Sodium phosphate is made of #Na^+# and #PO_4^(3-)#; the overall charge of the compound must be neutral, so it's #Na_3PO_4#.
Similarly, beryllium nitrate is #Be^(2+)# and #NO_3^-#; they must make #Be(NO_3)_2#.
To figure out the products of a double replacement reaction, we just swap the pairings—the anions of one compound go with the cations of the other.
#Na^+# will now bond with #NO_3^-#, making #NaNO_3#.
#Be^(2+)# will now bond with #PO_4^(3-)#, making #Be_3(PO_4)_2#.
Therefore, our skeleton equation is:
#Na_3PO_4 + Be(NO_3)_2 -> NaNO_3 + Be_3(PO_4)_2#
This is how to balance that equation:
#Na_3PO_4 + Be(NO_3)_2 -> NaNO_3 + Be_3(PO_4)_2#
#Na_3PO_4 + Be(NO_3)_2 -> color(red)3NaNO_3 + Be_3(PO_4)_2#
#color(red)2Na_3PO_4 + Be(NO_3)_2 -> 3NaNO_3 + Be_3(PO_4)_2#
There's #2# phosphates on the product side, so we're going to have to add a coefficient of #2# on #Na_3PO_4#.
This also means we have to change the coefficient in front of #NaNO_3#, because there are now #6# sodiums on the reactant side.

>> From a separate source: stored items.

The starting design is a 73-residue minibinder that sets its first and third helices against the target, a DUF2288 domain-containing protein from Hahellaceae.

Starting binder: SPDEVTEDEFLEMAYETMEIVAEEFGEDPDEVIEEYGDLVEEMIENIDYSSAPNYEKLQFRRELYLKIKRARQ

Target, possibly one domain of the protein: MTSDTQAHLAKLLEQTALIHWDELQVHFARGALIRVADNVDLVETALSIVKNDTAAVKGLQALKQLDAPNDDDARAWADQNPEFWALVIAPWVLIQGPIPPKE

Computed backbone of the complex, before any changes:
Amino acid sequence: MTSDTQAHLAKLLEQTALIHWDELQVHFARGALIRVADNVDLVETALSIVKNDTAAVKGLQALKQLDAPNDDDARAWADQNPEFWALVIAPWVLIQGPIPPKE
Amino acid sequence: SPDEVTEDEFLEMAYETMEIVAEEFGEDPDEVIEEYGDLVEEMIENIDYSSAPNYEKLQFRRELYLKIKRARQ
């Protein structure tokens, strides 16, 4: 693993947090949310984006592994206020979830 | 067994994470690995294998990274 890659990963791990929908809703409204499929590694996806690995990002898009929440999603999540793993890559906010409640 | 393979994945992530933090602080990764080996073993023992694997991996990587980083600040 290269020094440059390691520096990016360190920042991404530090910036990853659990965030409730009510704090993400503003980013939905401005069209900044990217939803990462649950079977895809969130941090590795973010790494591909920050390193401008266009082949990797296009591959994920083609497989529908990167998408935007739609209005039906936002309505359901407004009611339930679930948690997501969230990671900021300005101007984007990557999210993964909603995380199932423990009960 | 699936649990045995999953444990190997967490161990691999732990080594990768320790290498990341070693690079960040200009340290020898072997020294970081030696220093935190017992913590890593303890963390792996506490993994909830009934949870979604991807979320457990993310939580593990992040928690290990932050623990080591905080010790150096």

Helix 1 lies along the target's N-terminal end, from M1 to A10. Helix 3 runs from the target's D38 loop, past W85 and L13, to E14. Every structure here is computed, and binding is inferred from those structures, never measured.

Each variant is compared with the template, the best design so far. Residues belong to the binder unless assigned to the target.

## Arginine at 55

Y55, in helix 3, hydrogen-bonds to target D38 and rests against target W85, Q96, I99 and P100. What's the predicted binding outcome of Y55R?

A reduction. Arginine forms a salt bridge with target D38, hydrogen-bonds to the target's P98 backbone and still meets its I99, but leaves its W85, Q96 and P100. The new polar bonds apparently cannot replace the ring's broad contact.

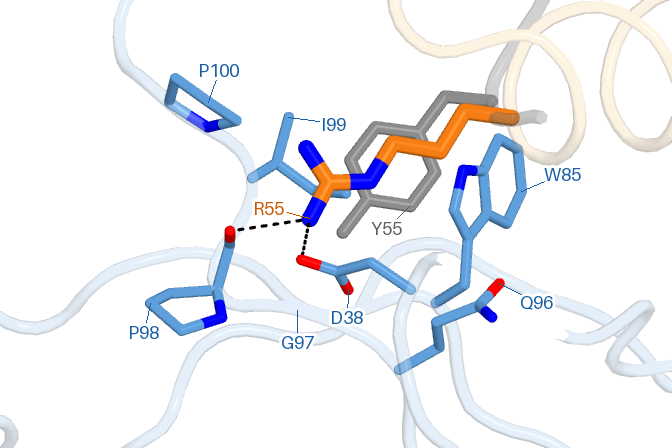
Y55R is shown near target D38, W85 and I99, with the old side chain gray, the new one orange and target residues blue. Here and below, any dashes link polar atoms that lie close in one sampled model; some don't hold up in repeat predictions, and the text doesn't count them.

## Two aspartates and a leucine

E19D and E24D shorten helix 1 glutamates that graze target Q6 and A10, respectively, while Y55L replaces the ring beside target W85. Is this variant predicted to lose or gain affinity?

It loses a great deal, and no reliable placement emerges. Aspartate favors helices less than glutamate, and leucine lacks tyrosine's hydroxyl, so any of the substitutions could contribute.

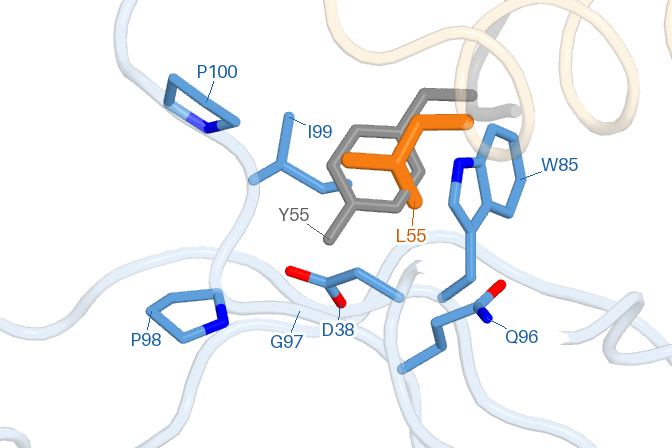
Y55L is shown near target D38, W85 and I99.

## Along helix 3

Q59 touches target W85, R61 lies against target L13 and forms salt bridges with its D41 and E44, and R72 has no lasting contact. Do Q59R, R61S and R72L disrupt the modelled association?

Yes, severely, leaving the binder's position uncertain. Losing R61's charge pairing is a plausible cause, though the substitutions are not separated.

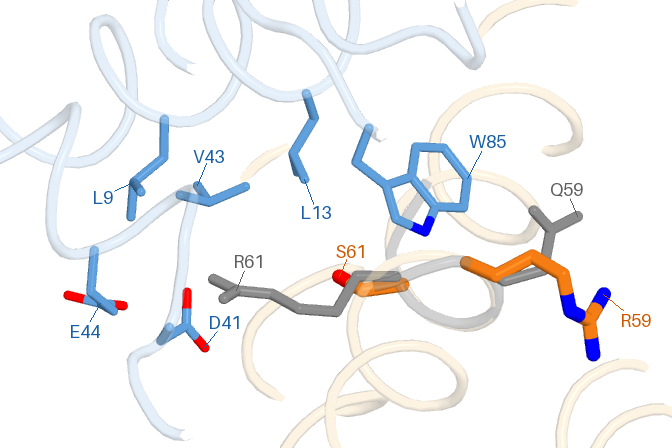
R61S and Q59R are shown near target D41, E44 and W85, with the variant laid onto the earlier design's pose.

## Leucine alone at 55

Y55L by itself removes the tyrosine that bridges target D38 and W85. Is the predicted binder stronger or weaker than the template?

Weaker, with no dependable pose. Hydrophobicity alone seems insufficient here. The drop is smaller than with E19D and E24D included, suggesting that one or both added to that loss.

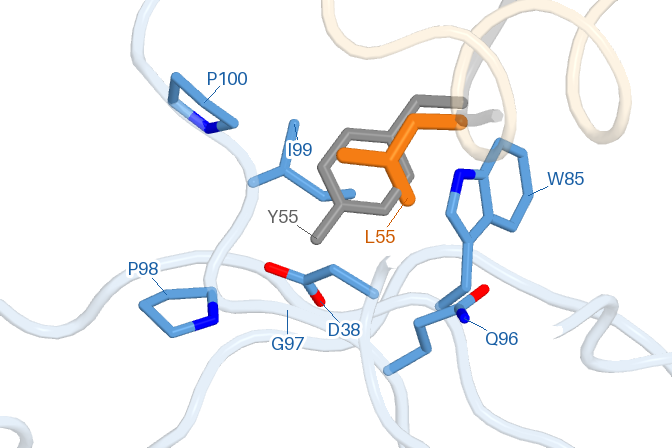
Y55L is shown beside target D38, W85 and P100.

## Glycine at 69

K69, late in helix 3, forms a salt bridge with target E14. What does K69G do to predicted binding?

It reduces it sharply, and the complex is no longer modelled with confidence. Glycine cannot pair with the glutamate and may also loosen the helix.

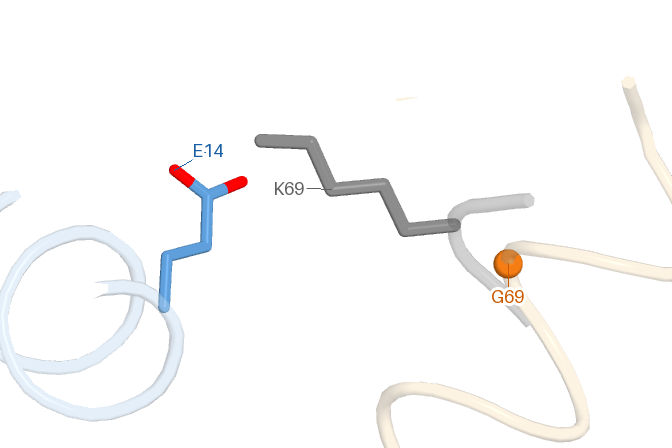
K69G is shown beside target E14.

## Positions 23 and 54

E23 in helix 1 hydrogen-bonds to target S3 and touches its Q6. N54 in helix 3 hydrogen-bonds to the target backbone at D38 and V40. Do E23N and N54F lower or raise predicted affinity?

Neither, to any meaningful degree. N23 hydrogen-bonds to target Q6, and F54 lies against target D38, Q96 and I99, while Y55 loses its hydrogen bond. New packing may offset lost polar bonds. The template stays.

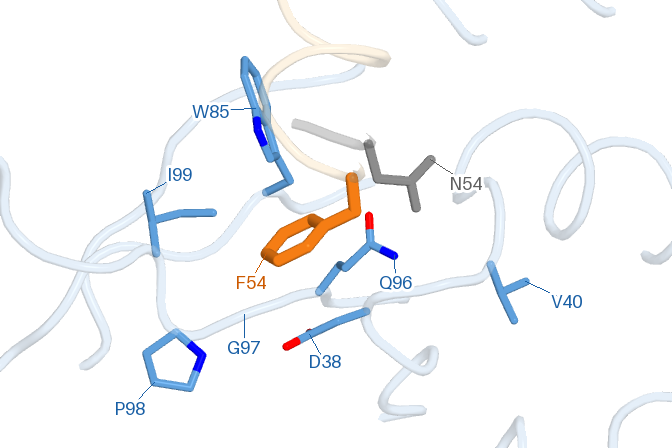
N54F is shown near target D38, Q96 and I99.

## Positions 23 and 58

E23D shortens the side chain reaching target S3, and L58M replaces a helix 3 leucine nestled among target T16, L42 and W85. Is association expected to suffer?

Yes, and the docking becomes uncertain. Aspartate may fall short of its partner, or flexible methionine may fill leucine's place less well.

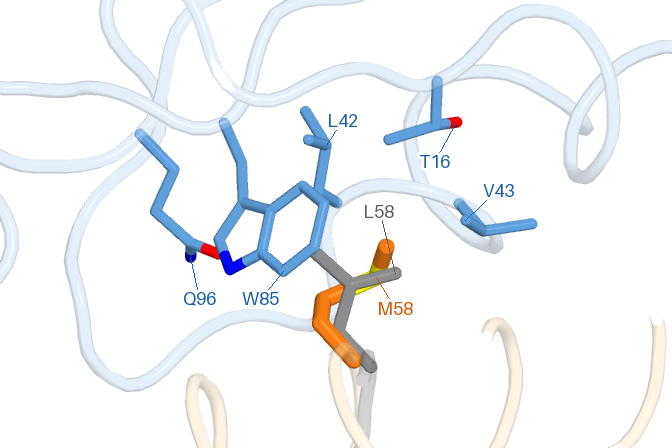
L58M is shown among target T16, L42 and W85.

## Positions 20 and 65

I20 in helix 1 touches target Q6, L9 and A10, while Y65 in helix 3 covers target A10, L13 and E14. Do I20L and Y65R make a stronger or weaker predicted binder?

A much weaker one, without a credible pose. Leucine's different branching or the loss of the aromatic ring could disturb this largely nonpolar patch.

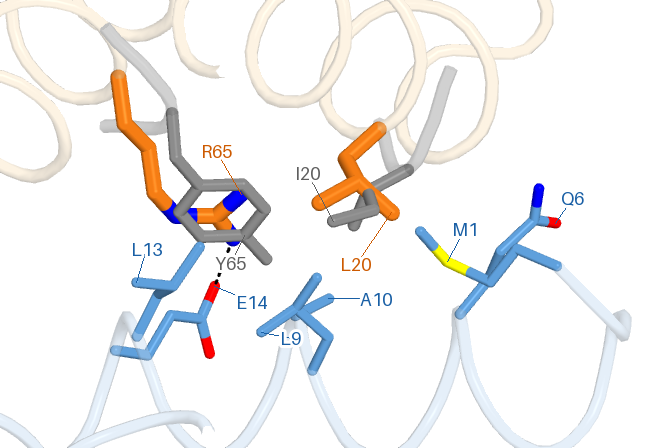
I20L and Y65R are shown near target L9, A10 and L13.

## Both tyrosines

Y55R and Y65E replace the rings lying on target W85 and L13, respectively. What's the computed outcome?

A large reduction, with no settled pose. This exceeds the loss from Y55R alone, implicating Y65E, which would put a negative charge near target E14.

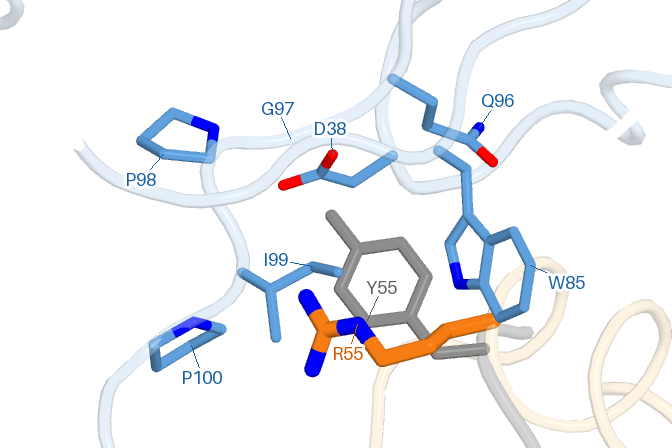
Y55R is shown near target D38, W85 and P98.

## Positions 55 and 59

#2Na_3PO_4 + Be(NO_3)_2 -> color(red)6NaNO_3 + Be_3(PO_4)_2#
#2Na_3PO_4 + color(red)3Be(NO_3)_2 -> 6NaNO_3 + Be_3(PO_4)_2#
Finally, check if everything balances out:
- #6# #Na# on both sides.
- #2# #PO_4# on both sides.
- #3# #Be# on both sides.
- #6# #NO_3# on both sides.
#2Na_3PO_4 (aq) + 3Be(NO_3)_2 (aq) -> 6NaNO_3 (aq) + Be_3(PO_4)_2 (s)#
The states of matter were added because double replacement reactions usually are precipitation reactions, where a precipitate is formed from two aqueous solutions.
Every compound in that equation is soluble in water except for #Be_3(PO_4)_2#, so that's the precipitate.